Stored entries:

§

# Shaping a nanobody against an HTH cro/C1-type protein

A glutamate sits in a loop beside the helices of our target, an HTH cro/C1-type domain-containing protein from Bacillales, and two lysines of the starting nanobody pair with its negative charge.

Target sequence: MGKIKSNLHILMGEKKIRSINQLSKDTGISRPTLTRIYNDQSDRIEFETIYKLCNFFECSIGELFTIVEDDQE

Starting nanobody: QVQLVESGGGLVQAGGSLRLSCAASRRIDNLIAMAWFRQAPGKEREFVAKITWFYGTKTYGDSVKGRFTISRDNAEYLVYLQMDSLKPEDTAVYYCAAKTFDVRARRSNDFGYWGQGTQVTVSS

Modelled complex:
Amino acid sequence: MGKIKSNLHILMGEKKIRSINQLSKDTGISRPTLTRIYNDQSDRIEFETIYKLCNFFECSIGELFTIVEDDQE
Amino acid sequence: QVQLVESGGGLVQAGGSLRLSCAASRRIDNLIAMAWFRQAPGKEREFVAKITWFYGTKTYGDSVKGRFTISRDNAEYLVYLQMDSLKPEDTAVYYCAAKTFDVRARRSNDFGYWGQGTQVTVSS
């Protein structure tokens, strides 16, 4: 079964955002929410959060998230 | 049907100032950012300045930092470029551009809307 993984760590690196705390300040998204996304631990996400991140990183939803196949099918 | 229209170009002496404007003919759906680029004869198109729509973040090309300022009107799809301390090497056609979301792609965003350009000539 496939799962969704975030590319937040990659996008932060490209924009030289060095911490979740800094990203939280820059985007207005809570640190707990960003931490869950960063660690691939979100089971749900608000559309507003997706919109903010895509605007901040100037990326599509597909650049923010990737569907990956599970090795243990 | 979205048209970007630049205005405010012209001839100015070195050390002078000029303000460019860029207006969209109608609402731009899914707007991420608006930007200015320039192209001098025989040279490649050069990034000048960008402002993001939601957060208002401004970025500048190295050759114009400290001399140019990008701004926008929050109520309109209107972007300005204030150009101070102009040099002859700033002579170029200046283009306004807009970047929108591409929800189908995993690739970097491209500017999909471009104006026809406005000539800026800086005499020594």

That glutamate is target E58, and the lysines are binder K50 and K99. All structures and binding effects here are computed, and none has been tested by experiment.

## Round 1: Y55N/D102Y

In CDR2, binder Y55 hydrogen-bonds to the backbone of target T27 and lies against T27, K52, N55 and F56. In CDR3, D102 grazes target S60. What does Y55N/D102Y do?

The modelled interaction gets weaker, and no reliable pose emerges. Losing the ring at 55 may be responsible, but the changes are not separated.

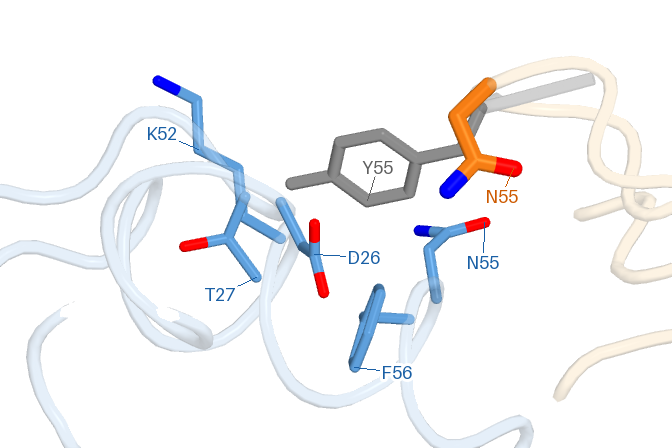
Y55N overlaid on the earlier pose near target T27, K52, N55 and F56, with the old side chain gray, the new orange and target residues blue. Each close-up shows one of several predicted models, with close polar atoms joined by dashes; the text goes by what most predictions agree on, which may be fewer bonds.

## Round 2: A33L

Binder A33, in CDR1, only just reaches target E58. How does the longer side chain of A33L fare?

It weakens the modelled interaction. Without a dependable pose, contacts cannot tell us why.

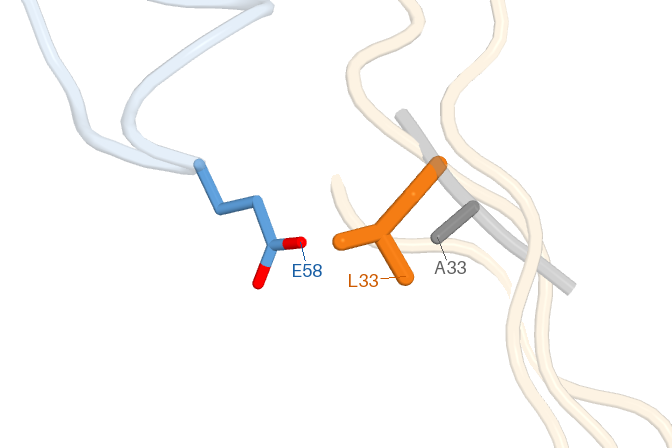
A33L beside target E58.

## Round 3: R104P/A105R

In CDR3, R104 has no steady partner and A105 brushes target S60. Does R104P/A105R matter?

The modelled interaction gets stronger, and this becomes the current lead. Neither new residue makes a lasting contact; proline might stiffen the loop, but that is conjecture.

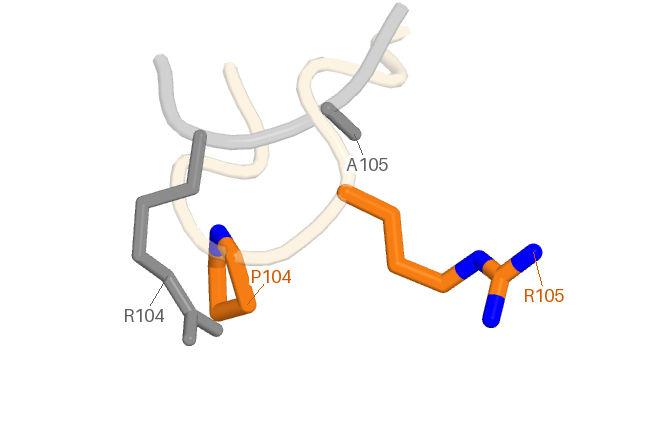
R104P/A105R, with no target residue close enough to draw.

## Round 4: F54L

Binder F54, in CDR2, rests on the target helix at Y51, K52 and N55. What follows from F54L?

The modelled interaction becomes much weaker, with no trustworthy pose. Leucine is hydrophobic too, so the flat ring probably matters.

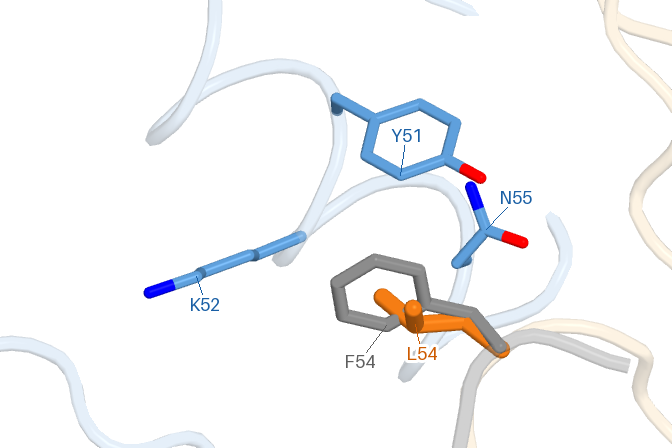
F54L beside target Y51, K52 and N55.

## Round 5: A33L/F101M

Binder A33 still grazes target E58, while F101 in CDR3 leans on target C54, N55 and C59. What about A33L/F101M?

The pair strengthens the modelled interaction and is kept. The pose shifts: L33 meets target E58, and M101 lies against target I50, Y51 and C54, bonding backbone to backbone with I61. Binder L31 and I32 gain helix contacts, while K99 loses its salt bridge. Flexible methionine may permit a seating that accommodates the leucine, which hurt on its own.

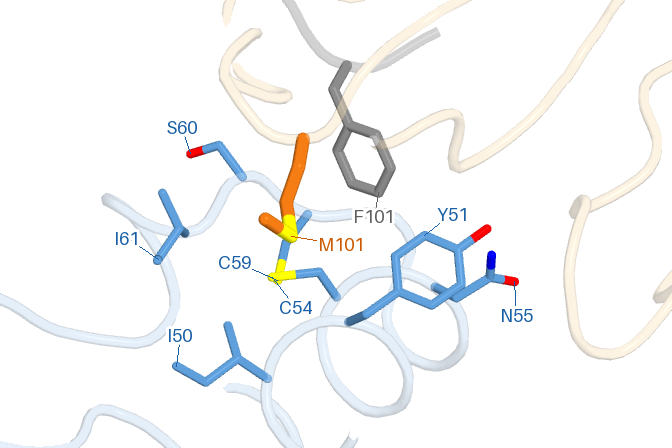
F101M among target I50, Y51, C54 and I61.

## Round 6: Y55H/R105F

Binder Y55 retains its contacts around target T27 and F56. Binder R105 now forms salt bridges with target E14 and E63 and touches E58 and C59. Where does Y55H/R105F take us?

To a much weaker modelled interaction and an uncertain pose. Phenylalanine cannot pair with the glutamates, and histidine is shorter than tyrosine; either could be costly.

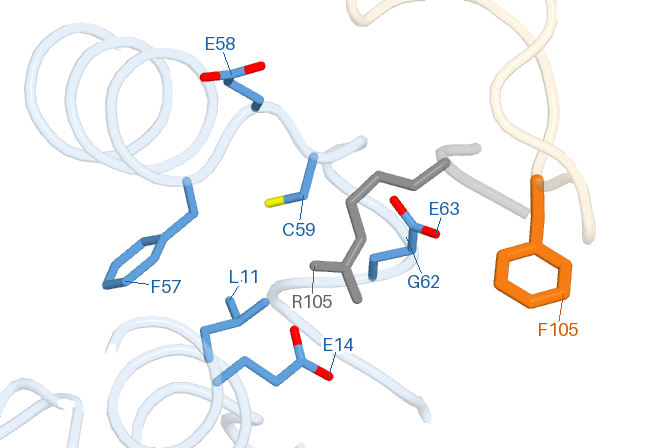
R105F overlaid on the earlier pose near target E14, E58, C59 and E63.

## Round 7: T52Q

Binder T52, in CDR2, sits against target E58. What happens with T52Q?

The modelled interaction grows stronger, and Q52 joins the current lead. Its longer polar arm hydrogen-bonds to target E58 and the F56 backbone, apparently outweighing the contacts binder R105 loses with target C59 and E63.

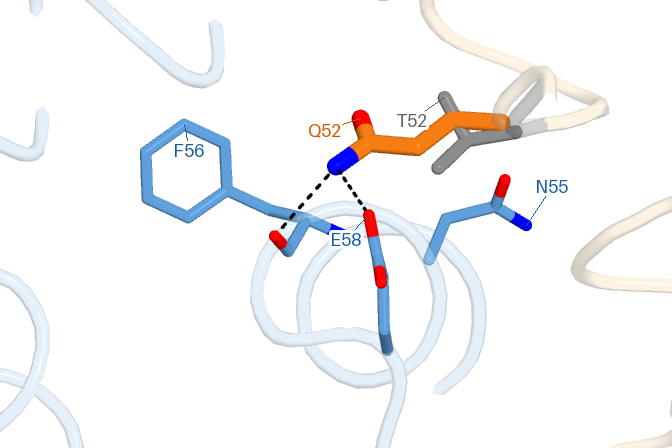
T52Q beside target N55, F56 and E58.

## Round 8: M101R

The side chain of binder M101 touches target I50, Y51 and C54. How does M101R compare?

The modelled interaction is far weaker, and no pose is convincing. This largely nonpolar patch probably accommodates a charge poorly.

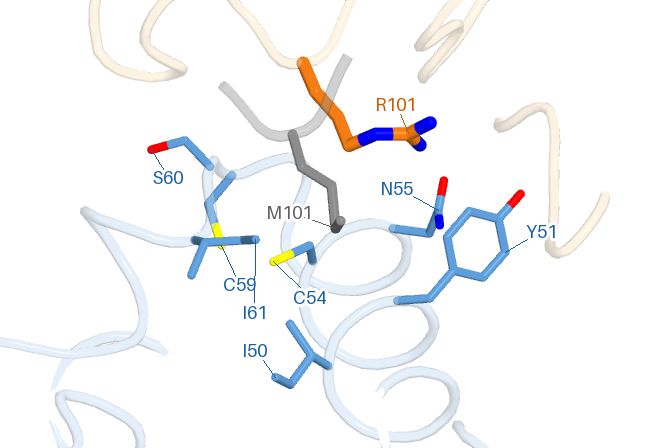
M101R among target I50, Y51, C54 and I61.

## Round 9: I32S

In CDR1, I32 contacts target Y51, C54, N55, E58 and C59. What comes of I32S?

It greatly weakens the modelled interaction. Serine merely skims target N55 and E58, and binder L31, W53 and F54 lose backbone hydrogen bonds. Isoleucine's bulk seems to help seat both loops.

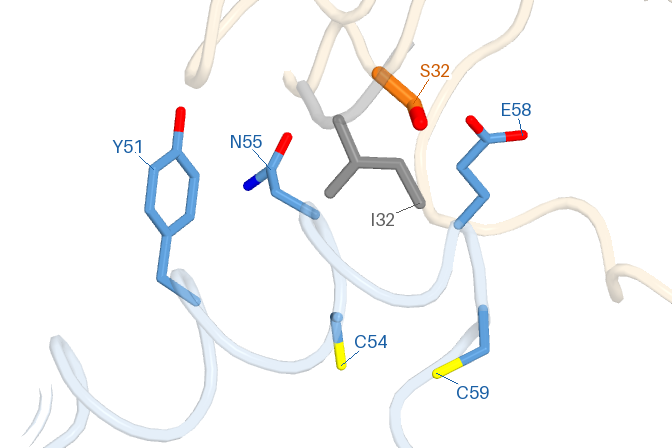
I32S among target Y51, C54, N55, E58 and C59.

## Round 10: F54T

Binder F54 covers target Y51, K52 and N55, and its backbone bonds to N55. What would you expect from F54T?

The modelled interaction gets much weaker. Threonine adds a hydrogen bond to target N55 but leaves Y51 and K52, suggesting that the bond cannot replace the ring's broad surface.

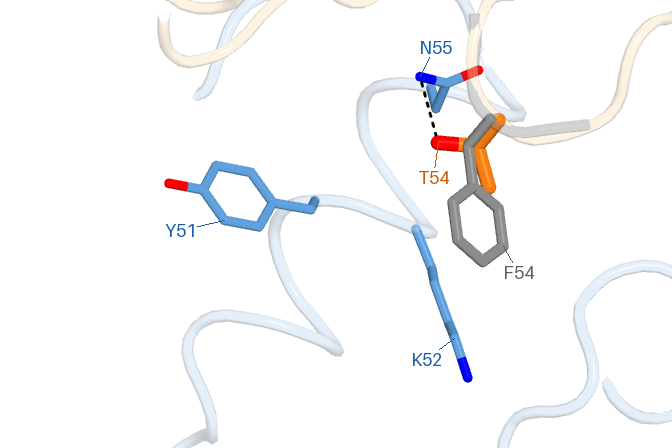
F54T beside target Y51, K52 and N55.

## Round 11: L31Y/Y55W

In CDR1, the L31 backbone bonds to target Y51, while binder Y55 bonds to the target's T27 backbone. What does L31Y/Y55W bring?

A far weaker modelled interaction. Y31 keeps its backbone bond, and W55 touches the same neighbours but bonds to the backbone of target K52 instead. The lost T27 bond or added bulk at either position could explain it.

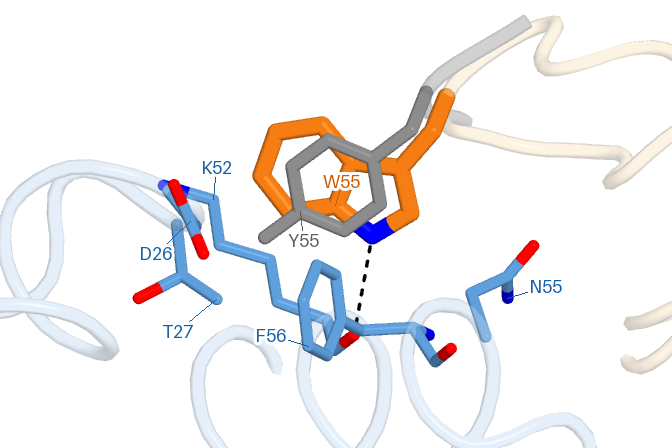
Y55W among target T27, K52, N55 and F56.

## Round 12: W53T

§

__What is expected__.
From the start of the data to the line that holds "A glutamate sits", retype each line exactly, with both ends included.

__Result of the exercise__.
# Shaping a nanobody against an HTH cro/C1-type protein

A glutamate sits in a loop beside the helices of our target, an HTH cro/C1-type domain-containing protein from Bacillales, and two lysines of the starting nanobody pair with its negative charge.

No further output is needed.